Walaupun namanya tertulis sebagai komandan gerakan tersebut, kenyataan di lapangan memperlihatkan bahwa Untung bukanlah pemimpin utama aksi ini, karena berbagai hal ditentukan oleh Sjam Kamaruzzaman dari Biro Chusus PKI. Ketika banyak persiapan (tank, senjata, logistik, dan personel) masih kacau, Untung tidak mengambil keputusan menunda aksi ini.

Mereka lebih mendengar Sjam, yang berujar, "Kalau mau revolusi ketika masih muda, jangan tunggu sampai tua, "dan "Ketika awal revolusi banyak yang takut, tetapi ketika revolusi berhasil semua ikut." Gerakan 30 September yang dilakukan secara ceroboh itu rontok dalam hitungan hari. Dokumen Supardjo—dianggap cukup sahih—memperlihatkan bahwa kelemahan utama Gerakan 30 September adalah tidak adanya satu komando. Terdapat dua kelompok pimpinan, yakni kalangan militer (Untung, Latief, dan Sudjono) dan pihak Biro Chusus PKI (Sjam, Pono, dan Bono).

Sjam memegang peran sentral karena ia berada dalam posisi penghubung di antara kedua pihak ini. Namun, ketika upaya ini tidak mendapat dukungan dari Presiden Soekarno, bahkan diminta agar dihentikan, kebingungan terjadi. Kedua kelompok itu terpecah. Kalangan militer ingin mematuhi, sedangkan Biro Chusus melanjutkan. 

Ini dapat menjelaskan mengapa antara pengumuman pertama dan kedua serta ketiga terdapat selang waktu sampai lima jam. Sesuatu yang dalam upaya kudeta merupakan kesalahan besar. Pada pagi hari, mereka mengumumkan bahwa presiden dalam keadaan selamat. Sedangkan pengumuman berikutnya pada siang hari sudah berubah drastis (pembentukan Dewan Revolusi dan pembubaran kabinet).
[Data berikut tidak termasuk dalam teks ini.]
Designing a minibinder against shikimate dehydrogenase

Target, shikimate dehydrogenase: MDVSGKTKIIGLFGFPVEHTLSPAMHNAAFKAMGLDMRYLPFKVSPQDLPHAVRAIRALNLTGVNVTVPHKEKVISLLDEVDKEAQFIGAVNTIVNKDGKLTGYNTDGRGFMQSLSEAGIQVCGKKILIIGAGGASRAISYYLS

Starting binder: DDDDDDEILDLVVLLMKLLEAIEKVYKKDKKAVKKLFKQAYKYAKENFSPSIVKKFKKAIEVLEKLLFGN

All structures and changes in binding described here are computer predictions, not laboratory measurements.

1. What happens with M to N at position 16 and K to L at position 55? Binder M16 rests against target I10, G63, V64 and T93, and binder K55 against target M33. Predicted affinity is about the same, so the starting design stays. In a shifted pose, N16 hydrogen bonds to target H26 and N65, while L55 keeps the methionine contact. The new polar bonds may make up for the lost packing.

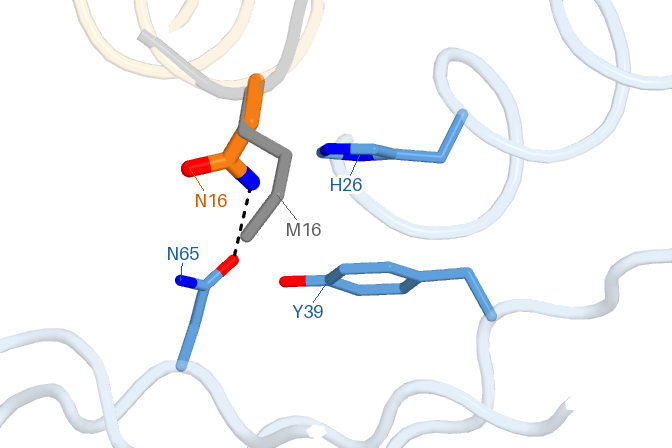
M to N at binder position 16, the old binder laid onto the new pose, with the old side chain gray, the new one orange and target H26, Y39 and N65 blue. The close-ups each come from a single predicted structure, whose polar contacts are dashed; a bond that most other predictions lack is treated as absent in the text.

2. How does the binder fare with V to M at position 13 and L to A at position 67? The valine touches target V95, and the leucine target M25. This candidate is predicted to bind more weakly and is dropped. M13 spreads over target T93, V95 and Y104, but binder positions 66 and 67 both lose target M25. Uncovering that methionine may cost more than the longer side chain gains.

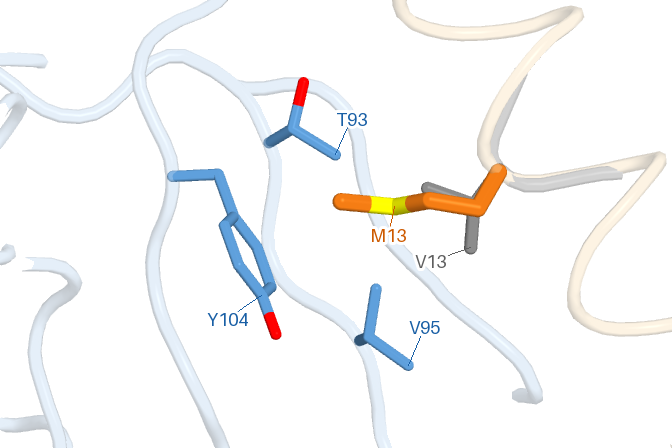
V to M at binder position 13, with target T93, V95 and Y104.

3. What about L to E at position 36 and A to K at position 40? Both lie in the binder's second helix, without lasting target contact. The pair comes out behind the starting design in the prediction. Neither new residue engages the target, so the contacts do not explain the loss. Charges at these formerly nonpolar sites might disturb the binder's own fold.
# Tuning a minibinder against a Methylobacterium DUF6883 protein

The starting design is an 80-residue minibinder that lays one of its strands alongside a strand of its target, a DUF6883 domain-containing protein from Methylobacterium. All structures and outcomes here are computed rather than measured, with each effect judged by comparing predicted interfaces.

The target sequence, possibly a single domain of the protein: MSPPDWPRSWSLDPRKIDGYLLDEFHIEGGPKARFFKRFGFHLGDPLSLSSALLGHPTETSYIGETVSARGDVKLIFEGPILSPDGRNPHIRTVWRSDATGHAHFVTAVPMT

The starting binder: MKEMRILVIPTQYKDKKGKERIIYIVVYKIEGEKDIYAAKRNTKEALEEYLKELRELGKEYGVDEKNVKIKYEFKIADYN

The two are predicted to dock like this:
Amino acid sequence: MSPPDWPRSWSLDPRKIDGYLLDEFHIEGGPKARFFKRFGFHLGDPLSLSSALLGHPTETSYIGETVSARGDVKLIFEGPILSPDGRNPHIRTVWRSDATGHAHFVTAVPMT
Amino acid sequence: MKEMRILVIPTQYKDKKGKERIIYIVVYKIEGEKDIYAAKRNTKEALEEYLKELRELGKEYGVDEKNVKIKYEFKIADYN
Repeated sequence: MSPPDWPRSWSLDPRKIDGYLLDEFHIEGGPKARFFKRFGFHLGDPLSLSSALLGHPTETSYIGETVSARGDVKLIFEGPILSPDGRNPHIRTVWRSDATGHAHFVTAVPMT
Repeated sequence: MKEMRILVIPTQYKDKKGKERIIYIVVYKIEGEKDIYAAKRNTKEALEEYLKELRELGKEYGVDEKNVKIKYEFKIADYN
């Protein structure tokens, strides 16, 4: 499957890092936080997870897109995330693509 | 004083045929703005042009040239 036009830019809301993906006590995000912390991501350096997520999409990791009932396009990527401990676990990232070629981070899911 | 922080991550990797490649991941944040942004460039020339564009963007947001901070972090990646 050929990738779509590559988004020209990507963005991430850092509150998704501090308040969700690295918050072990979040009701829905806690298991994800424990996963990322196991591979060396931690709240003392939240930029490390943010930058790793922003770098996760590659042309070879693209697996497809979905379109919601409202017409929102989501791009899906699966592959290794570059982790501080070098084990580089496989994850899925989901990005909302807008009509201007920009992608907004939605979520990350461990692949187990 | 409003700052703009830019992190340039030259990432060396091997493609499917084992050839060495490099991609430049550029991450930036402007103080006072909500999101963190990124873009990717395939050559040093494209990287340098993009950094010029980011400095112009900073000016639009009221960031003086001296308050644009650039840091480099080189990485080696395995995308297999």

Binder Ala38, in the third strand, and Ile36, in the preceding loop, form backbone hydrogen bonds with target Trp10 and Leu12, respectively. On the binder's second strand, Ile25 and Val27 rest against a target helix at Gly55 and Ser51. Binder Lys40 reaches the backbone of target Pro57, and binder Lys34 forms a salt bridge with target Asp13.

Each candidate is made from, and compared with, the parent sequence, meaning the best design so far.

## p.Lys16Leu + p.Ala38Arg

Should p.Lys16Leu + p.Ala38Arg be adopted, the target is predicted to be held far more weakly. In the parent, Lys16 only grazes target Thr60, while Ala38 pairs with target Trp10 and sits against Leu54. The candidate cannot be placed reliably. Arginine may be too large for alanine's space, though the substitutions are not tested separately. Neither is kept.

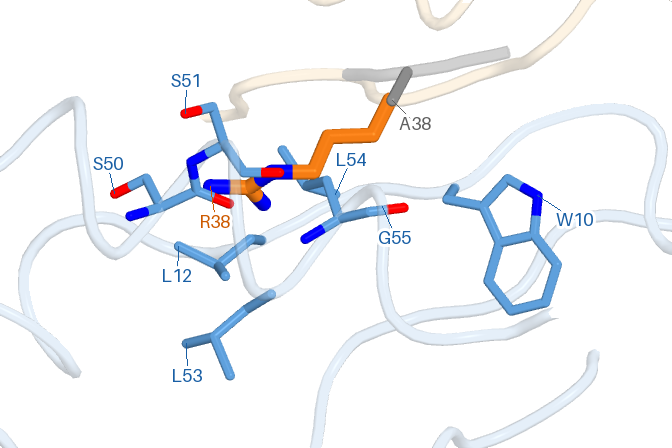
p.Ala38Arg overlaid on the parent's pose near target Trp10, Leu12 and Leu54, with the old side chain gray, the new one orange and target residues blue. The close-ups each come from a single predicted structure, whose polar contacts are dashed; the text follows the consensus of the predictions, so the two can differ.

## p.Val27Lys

Jadi, dalam tempo lima jam, operasi "penyelamatan Presiden Soekarno" berubah 180 derajat menjadi "percobaan makar melalui radio".

Uraian di atas sekali lagi memperlihatkan bahwa Untung bukanlah komandan Gerakan 30 September yang sesungguhnya. Ia bisa diatur oleh Sjam Kamaruzzaman. Untung dieksekusi pada 1969. Sebelumnya, di penjara Cimahi, ia menuturkan kepada Heru Atmodjo (Letnan Kolonel Udara Heru Atmodjo pada 1965 menjabat Asisten Direktur Intelijen AURI) bahwa ia tidak percaya akan ditembak mati karena hubungan baiknya dengan Jenderal Soeharto. Namun, Untung memang tidak beruntung.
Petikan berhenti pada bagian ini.